Complete genome sequence analysis of a novel alkane-degrading bacterial strain, Acinetobacter vivianii KJ-1, and its diesel degradation ability

Abstract

With the increasing demand for diesel in various countries, the ecological pollution caused by the improper use, storage, and accidental leakage of diesel needs to be addressed urgently. As an environmentally friendly and cost-effective method, bioremediation generally uses various microorganisms to remove pollutants from the environment. Here, the strain KJ-1, obtained through an enrichment culture using n-dodecane from oil-contaminated soil near a gas station as the substrate, was identified as Acinetobacter vivianii according to its morphology, biochemistry, and molecular biology. The isolate KJ-1 was able to use diesel as a sole carbon source and more than 40% of diesel was degraded after 12 days of incubation with strain KJ-1 in mineral salts medium. The most suitable diesel concentration and nitrogen source concentrations were 4,140 mg/L and 350–700 mg/L, respectively, for diesel degradation and bacterial growth. The optimal initial pH and temperature for strain KJ-1 growth and diesel degradation were 6.5–8.0 and 20–37°C, respectively.
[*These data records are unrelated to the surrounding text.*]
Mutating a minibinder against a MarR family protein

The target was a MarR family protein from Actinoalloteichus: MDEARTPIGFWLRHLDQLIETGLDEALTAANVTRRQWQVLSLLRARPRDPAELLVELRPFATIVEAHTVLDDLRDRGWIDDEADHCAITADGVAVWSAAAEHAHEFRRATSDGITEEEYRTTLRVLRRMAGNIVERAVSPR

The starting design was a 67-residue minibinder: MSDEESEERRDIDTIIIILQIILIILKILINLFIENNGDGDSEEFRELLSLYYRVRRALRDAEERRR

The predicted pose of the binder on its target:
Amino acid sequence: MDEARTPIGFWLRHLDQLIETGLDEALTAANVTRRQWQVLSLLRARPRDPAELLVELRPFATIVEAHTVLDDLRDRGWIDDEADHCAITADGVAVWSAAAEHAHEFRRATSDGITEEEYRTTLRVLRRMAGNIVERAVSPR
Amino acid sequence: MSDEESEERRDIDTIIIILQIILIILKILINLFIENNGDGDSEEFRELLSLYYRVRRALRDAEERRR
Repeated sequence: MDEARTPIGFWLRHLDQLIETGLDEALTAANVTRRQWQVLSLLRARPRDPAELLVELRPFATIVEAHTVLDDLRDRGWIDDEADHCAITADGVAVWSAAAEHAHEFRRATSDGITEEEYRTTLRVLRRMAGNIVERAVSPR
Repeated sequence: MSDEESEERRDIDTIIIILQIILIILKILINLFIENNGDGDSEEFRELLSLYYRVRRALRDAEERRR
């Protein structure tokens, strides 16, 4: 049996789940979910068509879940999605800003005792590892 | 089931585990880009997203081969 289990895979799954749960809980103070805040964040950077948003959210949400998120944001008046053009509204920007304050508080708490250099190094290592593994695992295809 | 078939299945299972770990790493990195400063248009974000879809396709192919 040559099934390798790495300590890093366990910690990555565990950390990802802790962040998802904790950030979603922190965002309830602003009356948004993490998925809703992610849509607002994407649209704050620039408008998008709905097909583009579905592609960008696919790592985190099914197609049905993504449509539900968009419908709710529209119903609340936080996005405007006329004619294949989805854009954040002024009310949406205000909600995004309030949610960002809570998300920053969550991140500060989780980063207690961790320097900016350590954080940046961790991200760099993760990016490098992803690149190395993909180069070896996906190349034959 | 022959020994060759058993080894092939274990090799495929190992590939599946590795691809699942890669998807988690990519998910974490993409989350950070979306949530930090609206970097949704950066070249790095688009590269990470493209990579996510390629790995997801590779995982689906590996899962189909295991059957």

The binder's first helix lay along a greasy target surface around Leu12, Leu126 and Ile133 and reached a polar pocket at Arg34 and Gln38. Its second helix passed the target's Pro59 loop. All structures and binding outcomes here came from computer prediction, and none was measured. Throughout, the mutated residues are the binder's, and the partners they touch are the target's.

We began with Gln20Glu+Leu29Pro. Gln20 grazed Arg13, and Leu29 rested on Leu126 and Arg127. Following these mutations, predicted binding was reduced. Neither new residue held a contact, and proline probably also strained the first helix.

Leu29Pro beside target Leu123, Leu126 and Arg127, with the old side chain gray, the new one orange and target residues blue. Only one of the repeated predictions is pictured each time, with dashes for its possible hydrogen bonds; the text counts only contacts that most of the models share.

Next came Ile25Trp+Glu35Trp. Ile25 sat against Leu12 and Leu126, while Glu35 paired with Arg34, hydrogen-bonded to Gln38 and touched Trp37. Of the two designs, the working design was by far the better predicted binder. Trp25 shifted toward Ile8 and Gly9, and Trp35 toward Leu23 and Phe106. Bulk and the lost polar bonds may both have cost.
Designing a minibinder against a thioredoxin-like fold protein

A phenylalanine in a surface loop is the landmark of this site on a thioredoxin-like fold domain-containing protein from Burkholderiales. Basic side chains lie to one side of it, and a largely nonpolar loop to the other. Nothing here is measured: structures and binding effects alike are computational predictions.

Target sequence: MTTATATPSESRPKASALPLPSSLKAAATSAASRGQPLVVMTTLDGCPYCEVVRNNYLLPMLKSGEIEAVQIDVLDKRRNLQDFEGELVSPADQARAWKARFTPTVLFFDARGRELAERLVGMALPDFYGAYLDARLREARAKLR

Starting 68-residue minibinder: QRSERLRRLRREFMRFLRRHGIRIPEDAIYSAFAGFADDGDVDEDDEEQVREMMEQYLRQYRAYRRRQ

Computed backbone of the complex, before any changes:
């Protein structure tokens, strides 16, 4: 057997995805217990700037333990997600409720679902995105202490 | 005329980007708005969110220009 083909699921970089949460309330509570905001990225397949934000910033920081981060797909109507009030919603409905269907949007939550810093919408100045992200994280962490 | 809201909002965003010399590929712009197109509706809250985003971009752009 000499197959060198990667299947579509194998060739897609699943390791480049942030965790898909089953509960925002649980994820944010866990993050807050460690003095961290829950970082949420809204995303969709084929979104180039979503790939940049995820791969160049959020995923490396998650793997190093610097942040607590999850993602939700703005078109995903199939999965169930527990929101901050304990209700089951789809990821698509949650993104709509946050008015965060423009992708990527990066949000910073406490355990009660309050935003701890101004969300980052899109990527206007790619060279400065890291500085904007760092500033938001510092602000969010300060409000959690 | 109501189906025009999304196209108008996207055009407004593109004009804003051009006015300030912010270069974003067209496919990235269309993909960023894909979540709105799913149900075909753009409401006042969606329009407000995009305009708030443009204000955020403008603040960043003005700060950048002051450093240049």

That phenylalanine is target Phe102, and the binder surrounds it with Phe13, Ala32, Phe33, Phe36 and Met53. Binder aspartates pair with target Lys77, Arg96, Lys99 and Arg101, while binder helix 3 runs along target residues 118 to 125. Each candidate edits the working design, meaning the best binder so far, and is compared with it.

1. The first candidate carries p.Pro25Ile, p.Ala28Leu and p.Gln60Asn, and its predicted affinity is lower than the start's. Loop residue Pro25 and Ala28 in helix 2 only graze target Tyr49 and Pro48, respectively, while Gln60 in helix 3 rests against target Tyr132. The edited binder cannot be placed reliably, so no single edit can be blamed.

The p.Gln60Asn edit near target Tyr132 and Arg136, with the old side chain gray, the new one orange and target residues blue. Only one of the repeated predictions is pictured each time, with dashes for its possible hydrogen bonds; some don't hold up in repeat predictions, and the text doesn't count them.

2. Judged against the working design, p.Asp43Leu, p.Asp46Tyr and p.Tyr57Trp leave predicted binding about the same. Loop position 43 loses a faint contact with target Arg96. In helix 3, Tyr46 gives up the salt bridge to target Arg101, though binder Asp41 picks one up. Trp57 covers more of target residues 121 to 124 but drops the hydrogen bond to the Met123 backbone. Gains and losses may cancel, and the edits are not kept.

To investigate the diesel-degrading mechanisms of this strain, the complete genome was sequenced and annotated. The complete genome consists of one chromosome with a total length of 3,927,757 base pairs and a G + C content of 41.5%. The genes related to the two-component regulatory system and alkane degradation were analyzed. In addition, two putative alkane monooxygenases were analyzed, and the protein sequences were characterized and compared with other AlkBs in Acinetobacter spp. using sequences downloaded from NCBI. The results demonstrated that A. vivianii KJ-1 may be particularly useful for future bioremediation of diesel-polluted soil.